Christmas tree production continued to grow in Pennsylvania for a time but eventually leveled off and then declined as technological expertise spread around the country. By the early 1990s, many of those fly-by-night operations established in the 1950s and 1960s were long abandoned. Once six-foot-tall Christmas trees were left to grow into large trees resembling those in the Pine Forest in Glen Helen, which was planted in 1926.
As of 2022, Pennsylvania still ranked fourth in production, with a little more than one million trees cut each year — roughly the total from Indiana County alone in 1960. The leaders were Oregon and North Carolina, cutting more than four million trees each. Michigan ranked third with about 1.5 million trees cut, and Ohio ranked 10th with about 160,000. Some states have risen to prominence while others have fallen, as consumer preferences have shifted and climate change has led to the loss of some previously suitable habitats for optimal Christmas tree growth.
The conifer species grown and sold as Christmas trees have varied over the years, from Scots, Virginia and white pines to white and blue spruces, but the current leading sellers are firs. This is no surprise, as these trees have deep bluish-green soft needles, retain their needles well after being cut and have a wonderful aroma.
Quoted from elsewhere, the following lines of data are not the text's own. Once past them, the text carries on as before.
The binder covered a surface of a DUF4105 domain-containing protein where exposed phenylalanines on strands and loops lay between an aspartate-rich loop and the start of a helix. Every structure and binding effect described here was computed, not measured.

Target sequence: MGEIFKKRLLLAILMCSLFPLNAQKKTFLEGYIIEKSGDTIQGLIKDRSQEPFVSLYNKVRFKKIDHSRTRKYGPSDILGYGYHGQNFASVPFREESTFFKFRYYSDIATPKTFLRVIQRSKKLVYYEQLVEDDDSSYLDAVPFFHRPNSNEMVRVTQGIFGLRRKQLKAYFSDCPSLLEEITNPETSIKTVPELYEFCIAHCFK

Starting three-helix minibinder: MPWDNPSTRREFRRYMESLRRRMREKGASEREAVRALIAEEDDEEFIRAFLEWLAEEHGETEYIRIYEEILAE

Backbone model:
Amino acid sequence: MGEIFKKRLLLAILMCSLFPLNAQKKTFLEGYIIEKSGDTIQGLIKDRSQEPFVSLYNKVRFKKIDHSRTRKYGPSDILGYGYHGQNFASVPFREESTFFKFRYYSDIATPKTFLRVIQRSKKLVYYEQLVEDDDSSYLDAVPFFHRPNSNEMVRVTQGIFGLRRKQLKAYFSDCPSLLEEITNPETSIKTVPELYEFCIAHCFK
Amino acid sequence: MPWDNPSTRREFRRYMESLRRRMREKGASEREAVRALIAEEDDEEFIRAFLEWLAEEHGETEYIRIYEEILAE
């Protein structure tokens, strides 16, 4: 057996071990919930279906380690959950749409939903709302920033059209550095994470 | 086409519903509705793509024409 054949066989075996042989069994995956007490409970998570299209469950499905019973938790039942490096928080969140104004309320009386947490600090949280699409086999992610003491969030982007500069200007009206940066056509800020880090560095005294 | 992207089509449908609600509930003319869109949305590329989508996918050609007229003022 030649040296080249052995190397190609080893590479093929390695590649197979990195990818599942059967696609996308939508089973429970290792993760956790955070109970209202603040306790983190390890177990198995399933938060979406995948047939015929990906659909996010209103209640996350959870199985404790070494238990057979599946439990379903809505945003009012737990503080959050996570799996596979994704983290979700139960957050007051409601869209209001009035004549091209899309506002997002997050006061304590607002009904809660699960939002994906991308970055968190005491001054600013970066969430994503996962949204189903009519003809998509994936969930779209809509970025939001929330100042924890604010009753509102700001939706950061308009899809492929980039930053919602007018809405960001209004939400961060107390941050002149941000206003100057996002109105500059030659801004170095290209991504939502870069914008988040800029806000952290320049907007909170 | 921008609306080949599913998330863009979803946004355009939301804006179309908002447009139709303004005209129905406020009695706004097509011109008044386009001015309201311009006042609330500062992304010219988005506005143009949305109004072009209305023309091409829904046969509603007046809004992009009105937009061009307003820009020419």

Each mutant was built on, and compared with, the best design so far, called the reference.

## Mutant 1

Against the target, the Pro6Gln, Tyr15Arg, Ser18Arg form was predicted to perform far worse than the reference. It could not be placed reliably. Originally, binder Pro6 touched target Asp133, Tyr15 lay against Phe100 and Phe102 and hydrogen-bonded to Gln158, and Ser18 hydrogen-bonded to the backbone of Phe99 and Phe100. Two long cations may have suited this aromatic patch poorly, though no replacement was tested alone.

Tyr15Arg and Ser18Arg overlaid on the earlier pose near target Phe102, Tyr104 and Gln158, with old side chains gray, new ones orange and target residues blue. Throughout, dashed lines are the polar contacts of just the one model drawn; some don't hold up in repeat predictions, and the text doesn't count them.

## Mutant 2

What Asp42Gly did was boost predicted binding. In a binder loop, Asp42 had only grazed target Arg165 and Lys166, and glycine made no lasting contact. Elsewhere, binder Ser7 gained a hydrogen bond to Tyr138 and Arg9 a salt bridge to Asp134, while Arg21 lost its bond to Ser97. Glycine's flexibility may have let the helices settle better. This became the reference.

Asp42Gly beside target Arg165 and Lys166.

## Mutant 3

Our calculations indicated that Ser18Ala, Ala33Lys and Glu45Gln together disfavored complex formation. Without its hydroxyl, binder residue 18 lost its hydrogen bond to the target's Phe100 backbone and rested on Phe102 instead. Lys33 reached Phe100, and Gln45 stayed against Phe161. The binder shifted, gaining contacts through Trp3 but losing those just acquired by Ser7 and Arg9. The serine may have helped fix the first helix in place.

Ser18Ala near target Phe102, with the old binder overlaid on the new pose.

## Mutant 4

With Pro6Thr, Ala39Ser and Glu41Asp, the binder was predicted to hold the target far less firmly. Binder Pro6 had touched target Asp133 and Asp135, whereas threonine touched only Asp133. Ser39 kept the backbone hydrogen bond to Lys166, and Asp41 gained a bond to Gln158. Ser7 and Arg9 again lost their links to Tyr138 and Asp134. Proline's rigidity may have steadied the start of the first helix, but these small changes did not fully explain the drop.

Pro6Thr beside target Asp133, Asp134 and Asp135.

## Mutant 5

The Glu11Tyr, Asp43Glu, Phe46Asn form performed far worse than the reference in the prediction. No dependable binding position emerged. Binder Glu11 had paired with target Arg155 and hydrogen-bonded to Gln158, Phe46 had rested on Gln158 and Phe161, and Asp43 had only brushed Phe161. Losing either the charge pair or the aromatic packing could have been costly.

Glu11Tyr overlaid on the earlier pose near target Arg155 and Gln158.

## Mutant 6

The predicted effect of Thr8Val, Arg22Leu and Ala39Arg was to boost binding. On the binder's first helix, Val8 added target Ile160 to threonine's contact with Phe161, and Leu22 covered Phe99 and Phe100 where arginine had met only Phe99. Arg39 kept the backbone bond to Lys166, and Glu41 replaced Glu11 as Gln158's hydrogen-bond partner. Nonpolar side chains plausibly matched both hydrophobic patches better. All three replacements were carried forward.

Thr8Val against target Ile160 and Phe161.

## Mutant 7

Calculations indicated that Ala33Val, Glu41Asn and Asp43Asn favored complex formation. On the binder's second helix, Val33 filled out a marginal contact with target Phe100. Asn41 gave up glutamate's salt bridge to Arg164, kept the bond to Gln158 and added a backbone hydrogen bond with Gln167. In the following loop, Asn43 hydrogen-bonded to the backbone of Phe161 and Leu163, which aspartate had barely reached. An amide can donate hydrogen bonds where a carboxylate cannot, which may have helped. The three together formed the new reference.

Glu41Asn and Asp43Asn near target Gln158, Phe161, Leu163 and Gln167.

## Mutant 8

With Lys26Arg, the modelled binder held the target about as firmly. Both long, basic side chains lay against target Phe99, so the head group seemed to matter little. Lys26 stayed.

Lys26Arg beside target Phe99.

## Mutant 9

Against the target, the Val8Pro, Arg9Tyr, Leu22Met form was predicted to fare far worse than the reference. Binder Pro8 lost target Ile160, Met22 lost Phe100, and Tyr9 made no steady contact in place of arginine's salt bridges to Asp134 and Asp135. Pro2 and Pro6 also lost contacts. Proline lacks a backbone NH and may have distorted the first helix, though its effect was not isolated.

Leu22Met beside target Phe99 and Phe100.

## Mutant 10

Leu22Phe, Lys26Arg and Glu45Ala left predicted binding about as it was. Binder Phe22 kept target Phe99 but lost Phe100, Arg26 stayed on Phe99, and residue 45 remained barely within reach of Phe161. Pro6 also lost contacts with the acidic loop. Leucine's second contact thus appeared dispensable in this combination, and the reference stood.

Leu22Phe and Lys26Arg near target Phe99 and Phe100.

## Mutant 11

Firs grow best in the cool climates of northern states such as Oregon and Michigan or at higher elevations in southern states such as North Carolina, helping to explain the leadership of these states in Christmas tree sales.
The current pick of the litter is Fraser fir, and some sellers of live trees, such as big-box stores, offer only this species. Ironically, while grown and sold widely as a Christmas tree, Fraser fir is endangered in its native high-elevation habitats in the southern Appalachian Mountains, existing in only 38 small populations across a few states. It shares this feature with the ginkgo tree, which is endangered — if not extinct — in its native habitats in China but planted widely as a hardy ornamental tree.
The cultivation of Christmas trees is an important component of the green industry, with many environmental benefits over traditional row-crop agriculture. Its semi-naturalistic plantings harbor higher biodiversity than other kinds of cropland, and trees stabilize soil and sequester carbon better and longer than other crops.
But it comes with many of the same concerns as any cultivated crop. Like most crops, large-scale production depends on inputs — many petroleum-based — such as herbicides, insecticides, fertilizers and water, some of which may remain as residues on the tree.
Christmas trees are unlike most other tree crops in that they are brought indoors and handled extensively, where the risk of encountering those residues is higher. That risk can be reduced by thoroughly rinsing the needles and bark of the tree and letting it dry outside before bringing it indoors and decorating it.
There is also a carbon cost associated with growing and transporting trees. One way to make the living Christmas tree tradition greener is to buy organically grown trees. Organic production is possible, but as of now there are only about 50 organic Christmas tree farms in the United States.
Other options include buying local to reduce transportation costs and recycling trees as food and habitat for wildlife. Trees can also be mulched and used as compost, returning nutrients to the earth.
Even better is to buy a living Christmas tree that you plant outdoors each year after the holidays. Before you know it, you may have a Christmas tree crop of your own!
*Yellow Springs resident Don Cipollini, Ph.D., is a professor of biological sciences at Wright State University.